In een tweede fase van de staking, die op 29 juni begint, zal het werk in alle kantoren en industriële bases in Pointe-Noire worden stilgelegd, terwijl de hongerstaking wordt voortgezet in raffinaderijen, olieterminals, onshore en offshore bases, aldus de verklaring van 22 juni die op vrijdag door Reuters werd ingezien.

De arbeiders vragen dat hun lonen aan de inflatie worden aangepast en dat de werknemers van bedrijven die tijdens de pandemie moesten sluiten een vergoeding krijgen, vertelde vakbondsleider Jean Claude Tchibinda aan Reuters.
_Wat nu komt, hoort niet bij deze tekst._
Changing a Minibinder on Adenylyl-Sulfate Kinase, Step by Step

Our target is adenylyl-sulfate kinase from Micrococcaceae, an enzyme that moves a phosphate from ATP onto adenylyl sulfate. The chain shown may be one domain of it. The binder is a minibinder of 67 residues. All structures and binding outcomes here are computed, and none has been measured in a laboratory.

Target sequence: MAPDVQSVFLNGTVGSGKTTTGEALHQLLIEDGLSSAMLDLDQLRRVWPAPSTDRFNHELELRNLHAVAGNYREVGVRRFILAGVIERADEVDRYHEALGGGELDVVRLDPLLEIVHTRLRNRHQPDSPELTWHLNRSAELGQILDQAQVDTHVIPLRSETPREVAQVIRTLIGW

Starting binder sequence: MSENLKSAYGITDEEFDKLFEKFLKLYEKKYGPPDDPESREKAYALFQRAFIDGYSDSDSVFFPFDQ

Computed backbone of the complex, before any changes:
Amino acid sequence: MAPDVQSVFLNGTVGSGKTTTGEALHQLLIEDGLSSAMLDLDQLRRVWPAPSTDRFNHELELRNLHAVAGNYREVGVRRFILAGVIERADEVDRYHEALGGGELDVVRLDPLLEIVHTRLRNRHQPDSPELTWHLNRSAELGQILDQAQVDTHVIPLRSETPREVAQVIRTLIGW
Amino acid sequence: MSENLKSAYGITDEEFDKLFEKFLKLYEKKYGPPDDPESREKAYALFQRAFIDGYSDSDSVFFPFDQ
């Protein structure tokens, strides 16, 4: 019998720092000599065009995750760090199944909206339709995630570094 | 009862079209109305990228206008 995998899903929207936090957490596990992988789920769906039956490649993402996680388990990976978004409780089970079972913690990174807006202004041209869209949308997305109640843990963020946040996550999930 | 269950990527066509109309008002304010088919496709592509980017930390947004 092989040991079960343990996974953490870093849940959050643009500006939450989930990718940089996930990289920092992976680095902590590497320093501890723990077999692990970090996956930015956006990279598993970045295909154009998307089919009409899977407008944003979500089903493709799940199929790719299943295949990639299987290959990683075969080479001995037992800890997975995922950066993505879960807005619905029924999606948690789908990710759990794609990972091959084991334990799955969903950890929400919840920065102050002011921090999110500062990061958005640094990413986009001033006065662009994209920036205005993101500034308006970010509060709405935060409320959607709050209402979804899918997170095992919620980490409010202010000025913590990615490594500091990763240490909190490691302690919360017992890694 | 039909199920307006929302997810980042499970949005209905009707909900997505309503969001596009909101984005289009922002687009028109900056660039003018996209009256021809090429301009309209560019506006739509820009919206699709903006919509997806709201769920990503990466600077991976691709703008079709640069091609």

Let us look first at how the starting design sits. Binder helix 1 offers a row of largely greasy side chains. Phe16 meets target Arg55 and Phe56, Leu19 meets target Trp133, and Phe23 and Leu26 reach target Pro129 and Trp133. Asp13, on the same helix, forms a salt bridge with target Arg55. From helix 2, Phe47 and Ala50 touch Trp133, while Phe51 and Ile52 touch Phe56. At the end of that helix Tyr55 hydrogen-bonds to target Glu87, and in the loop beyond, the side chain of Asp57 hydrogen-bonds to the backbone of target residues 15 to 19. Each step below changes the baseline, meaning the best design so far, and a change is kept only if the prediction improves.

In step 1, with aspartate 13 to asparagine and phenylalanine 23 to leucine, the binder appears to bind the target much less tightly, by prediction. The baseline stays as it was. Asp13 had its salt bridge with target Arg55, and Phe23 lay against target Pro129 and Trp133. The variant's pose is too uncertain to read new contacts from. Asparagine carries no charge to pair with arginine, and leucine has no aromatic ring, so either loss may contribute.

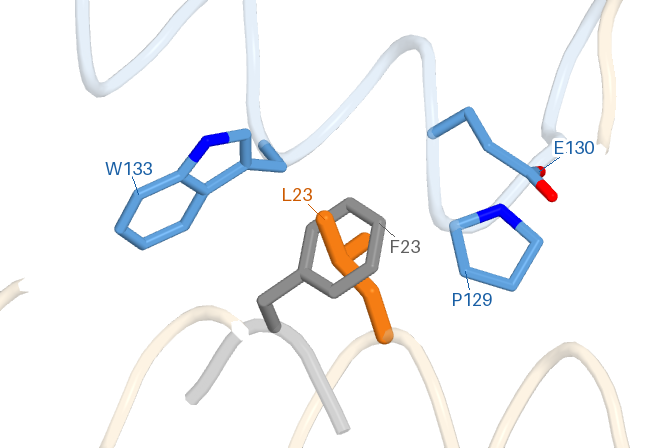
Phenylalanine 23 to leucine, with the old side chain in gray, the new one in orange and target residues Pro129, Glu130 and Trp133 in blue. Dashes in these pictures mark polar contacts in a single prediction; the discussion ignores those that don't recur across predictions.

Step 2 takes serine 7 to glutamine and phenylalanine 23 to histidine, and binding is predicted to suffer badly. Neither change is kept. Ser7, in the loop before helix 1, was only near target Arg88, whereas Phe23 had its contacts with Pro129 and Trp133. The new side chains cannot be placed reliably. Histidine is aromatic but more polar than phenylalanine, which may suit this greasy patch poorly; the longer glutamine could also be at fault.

"Ons doel is door te gaan tot onze eisen ingewilligd zijn," zei hij, en hij beweerde dat de lonen sinds 2019 niet meer verhoogd waren.

Een andere vakbondsleider, Didier Mabiala, zei dat de regering niets had gedaan om aan de eisen te voldoen sinds een laatste staking die in oktober 2018 werd opgeschort.
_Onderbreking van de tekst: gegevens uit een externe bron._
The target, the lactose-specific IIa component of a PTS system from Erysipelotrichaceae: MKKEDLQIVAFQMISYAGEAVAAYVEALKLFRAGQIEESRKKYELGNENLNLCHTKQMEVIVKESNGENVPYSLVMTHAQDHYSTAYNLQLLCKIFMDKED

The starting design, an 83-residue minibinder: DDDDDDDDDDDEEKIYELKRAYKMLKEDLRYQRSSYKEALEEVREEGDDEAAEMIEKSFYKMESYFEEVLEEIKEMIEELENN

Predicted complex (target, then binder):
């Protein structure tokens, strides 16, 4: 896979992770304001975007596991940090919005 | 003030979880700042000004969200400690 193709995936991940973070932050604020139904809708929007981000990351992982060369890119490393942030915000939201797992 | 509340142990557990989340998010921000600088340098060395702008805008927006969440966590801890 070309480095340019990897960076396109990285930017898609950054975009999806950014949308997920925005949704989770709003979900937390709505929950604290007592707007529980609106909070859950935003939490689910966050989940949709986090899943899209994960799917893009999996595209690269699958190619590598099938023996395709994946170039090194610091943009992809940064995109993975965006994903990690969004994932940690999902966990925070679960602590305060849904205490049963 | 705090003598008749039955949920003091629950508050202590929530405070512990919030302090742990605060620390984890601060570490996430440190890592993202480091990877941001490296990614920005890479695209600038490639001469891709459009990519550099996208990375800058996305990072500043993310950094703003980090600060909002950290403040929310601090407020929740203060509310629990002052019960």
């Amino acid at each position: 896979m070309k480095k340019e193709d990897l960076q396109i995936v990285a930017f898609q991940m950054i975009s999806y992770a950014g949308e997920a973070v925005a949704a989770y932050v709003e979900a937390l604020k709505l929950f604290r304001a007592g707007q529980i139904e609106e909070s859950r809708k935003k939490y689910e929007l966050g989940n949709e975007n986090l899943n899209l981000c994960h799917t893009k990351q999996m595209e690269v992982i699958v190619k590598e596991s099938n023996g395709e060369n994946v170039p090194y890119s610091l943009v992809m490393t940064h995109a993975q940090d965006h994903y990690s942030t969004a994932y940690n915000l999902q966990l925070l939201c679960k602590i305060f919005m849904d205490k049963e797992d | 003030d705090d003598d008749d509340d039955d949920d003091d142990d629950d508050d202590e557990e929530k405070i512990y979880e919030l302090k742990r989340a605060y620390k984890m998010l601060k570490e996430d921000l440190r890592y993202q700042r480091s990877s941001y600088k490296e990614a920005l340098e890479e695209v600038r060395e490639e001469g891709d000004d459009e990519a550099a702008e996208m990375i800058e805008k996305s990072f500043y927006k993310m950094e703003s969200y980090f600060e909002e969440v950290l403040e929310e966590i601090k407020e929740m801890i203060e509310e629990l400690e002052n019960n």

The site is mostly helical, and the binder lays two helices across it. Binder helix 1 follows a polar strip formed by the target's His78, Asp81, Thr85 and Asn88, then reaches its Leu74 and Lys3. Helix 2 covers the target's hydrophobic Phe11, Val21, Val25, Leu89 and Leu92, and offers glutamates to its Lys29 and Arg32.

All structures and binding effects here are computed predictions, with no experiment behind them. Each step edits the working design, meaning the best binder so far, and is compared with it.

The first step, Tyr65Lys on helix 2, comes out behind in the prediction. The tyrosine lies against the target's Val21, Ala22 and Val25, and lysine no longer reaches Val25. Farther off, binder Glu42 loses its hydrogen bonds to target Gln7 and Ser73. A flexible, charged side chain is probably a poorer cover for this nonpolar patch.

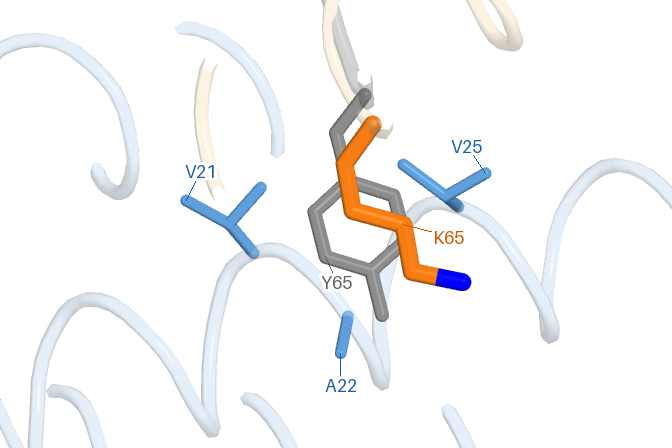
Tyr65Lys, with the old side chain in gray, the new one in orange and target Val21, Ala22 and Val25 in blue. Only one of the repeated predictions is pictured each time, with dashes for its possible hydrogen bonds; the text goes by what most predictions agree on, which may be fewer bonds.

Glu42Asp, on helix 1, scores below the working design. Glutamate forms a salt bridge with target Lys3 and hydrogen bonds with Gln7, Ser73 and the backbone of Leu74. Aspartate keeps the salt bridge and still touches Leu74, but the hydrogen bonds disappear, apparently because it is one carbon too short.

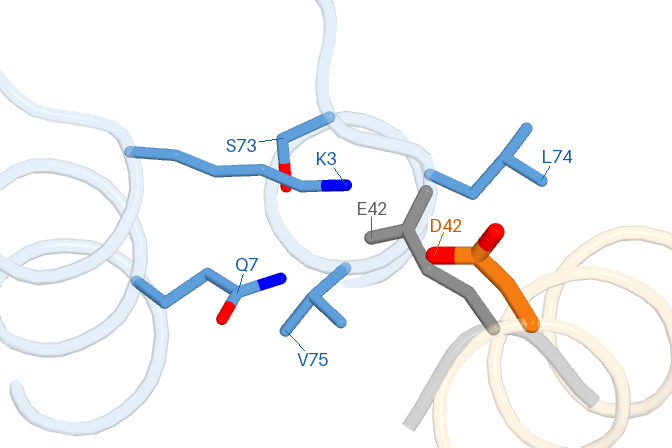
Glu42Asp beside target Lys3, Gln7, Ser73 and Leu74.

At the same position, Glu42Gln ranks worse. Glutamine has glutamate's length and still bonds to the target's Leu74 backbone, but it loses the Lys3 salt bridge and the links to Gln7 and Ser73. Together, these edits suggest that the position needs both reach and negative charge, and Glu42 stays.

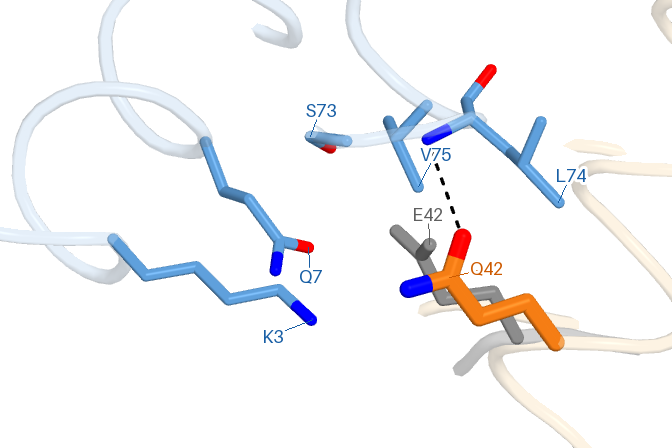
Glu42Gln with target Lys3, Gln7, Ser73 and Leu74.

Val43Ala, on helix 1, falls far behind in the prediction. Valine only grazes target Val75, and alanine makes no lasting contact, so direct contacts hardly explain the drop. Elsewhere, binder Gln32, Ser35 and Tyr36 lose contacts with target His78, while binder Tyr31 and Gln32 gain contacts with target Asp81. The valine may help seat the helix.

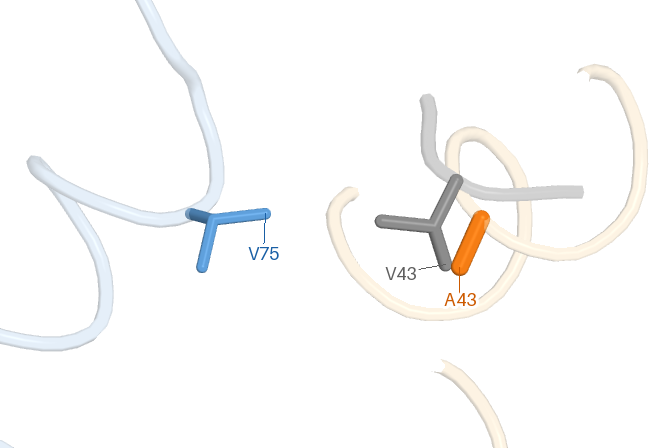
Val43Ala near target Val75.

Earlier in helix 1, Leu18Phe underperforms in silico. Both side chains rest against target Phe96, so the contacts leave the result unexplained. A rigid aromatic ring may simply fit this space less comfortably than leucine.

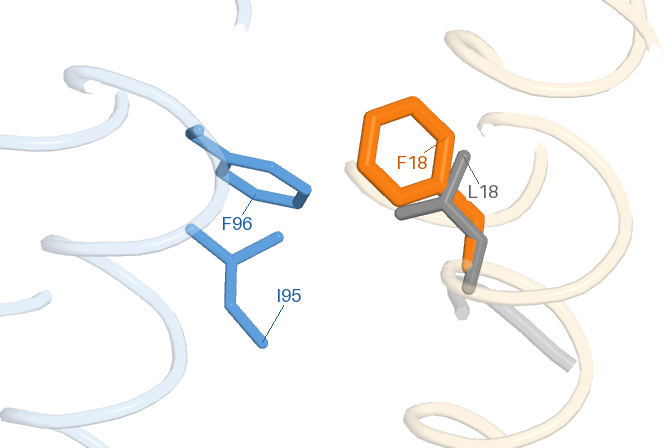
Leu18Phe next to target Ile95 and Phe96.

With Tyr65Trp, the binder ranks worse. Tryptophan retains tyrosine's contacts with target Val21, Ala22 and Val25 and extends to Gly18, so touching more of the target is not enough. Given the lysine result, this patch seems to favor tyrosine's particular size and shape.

De autoriteiten reageerden niet op oproepen.

De vakbonden hebben brieven gestuurd naar grote oliemaatschappijen zoals ENI en TotalEnergies, die in de Republiek Congo actief zijn, om hen op de hoogte te brengen van de geplande stakingsactie.

Total en Eni reageerden niet onmiddellijk op verzoeken om commentaar.

De Republiek Congo, een OPEC-lid dat ongeveer 300.000 vaten per dag produceert, heeft in 2016 de royalty's voor olie en gas verlaagd om investeringen in nieuwe exploratie aan te moedigen.

De oliesector is goed voor meer dan de helft van het bruto binnenlands product van het West-Afrikaanse land en voor meer dan 80% van de export, volgens de Wereldbank. Maar de meeste van zijn 5,7 miljoen inwoners hebben niet de vruchten geplukt van de grote investeringen in de industrie.

Meer dan de helft van de bevolking leeft in extreme armoede en werd vorig jaar hard getroffen door een stijging van de voedselprijzen met 3,4%.